Das „wir“ war vermutlich kollektiv gemeint, und das Kollektiv sprach bekanntlich einzig mit der Stimme Walter Ulbrichts. Und der hatte seine eigenen Pläne für die architektonische Neugestaltung des Berliner Stadtzentrums: „Der Lustgarten und das Gebiet der jetzigen Schlossruine müssen zu dem großen Demonstrationsplatz werden, auf dem der Kampfwille und Aufbauwille unseres Volkes Ausdruck finden.“ Das für Außenstehende kurios anmutende Konzept „Aufbau durch Abriss“ war bereits im Rahmen der Bodenreform angewendet worden und hatte prompt in eine Hungersnot geführt…
Mehr über den Abriss des Berliner Stadtschlosses lesen Sie in Jan Sperhakes Artikel in der DBZ 6/2025. Das Heft ist am 10. März 2025 erschienen. Abonnenten erhalten es immer etwas früher. Probehefte können Sie auch im Vertrieb anfordern.
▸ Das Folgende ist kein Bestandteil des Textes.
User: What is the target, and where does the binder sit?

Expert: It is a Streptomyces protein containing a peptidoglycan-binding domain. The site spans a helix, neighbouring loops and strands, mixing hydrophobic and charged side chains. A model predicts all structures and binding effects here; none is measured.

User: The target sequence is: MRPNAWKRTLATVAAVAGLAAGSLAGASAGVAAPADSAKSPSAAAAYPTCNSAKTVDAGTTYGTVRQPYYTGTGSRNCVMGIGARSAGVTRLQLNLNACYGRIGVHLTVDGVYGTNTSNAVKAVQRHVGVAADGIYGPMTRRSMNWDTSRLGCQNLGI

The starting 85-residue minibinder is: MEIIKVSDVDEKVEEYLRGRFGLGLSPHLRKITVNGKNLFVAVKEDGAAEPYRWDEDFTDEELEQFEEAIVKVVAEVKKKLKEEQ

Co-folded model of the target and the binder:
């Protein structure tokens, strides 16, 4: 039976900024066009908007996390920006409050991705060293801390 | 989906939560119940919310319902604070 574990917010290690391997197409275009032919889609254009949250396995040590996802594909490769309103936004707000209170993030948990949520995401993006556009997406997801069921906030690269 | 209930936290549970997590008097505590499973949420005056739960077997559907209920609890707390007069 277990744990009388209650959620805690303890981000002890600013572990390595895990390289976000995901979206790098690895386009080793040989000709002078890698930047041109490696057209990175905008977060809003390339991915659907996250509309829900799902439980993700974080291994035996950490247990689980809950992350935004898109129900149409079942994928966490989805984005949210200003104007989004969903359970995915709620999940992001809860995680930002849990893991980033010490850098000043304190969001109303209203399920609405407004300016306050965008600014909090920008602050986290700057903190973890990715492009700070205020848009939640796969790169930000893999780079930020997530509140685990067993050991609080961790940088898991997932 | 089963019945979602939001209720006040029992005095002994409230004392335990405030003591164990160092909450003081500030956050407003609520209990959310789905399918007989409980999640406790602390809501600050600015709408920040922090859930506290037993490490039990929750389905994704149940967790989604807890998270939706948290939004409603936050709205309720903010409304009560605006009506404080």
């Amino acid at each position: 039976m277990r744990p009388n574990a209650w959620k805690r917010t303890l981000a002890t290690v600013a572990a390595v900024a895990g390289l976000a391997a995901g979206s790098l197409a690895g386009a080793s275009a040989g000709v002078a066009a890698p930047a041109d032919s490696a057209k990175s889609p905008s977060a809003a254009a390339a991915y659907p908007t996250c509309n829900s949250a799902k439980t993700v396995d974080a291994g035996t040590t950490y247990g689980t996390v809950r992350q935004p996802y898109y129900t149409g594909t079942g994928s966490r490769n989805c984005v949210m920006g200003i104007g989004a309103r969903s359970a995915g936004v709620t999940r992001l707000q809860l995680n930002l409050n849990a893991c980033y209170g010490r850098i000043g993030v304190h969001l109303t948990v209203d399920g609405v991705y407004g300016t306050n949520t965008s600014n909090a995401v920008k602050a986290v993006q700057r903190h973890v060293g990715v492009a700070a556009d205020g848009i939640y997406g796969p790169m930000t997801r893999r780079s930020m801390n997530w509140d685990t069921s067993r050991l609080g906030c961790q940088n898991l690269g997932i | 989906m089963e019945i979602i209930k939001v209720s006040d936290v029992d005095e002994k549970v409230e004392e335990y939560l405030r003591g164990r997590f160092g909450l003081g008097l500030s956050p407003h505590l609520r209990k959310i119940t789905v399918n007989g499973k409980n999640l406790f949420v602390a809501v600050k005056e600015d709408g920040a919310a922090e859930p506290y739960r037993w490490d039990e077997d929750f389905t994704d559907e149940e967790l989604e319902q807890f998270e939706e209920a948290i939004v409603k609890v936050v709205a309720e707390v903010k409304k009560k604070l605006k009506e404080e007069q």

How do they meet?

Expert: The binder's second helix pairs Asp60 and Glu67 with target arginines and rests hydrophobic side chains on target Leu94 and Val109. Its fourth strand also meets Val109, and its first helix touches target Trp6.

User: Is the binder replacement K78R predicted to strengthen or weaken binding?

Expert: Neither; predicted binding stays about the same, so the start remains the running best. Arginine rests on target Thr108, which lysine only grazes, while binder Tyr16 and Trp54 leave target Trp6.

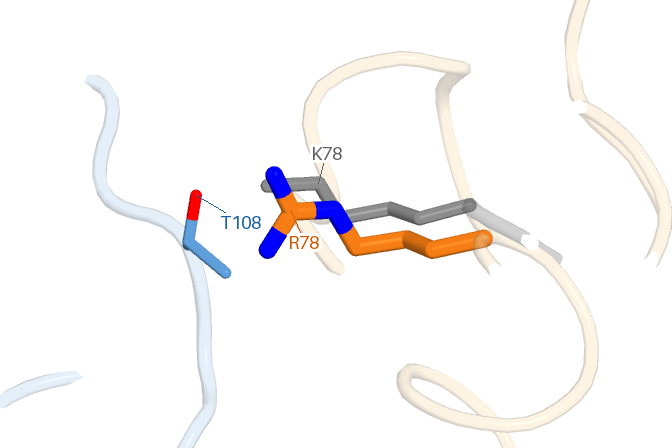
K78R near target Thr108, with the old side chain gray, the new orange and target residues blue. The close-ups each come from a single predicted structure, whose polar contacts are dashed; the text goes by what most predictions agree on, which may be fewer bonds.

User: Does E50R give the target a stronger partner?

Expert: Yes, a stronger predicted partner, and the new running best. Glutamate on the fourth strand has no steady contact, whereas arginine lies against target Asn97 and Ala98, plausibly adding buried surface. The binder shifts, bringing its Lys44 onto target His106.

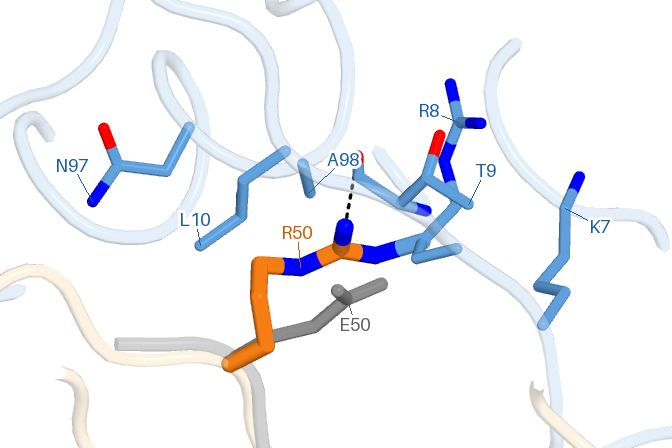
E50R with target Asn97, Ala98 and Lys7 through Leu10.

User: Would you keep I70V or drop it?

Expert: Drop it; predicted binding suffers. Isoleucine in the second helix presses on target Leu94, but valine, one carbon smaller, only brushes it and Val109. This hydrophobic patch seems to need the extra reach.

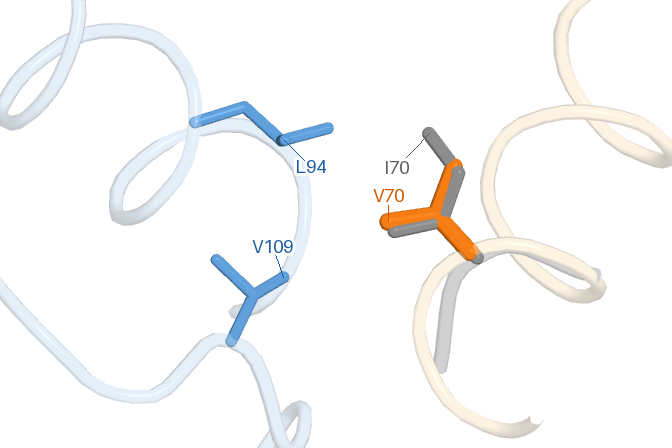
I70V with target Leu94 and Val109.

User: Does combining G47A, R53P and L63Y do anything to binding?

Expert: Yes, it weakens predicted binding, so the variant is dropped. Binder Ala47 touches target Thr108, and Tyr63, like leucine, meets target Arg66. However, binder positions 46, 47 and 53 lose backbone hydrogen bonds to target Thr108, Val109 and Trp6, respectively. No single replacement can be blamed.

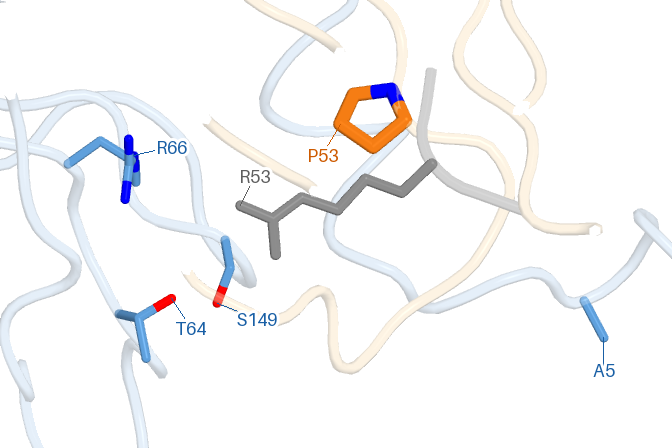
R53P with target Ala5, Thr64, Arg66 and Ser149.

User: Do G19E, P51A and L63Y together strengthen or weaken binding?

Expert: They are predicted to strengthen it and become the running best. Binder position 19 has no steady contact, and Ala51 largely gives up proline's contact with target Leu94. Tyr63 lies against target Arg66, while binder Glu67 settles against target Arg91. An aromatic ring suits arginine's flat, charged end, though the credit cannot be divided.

Titelabbildung: Als Anfang der 1960er-Jahre am Marx-Engels-Platz das Staatsratsgebäude errichtet wurde, zierte das vor der Sprengung abgetragene ehemalige Portal IV des Berliner Schlosses die Fassade. Die SED bezeichnete es als „Liebknechtportal“. Sie war der Anekdote aufgesessen, Liebknecht habe vom Balkon dieses Portals aus die Republik ausgerufen. Dieser Block erschien am 21. August 1984 (Abb.: Michel, Block 77)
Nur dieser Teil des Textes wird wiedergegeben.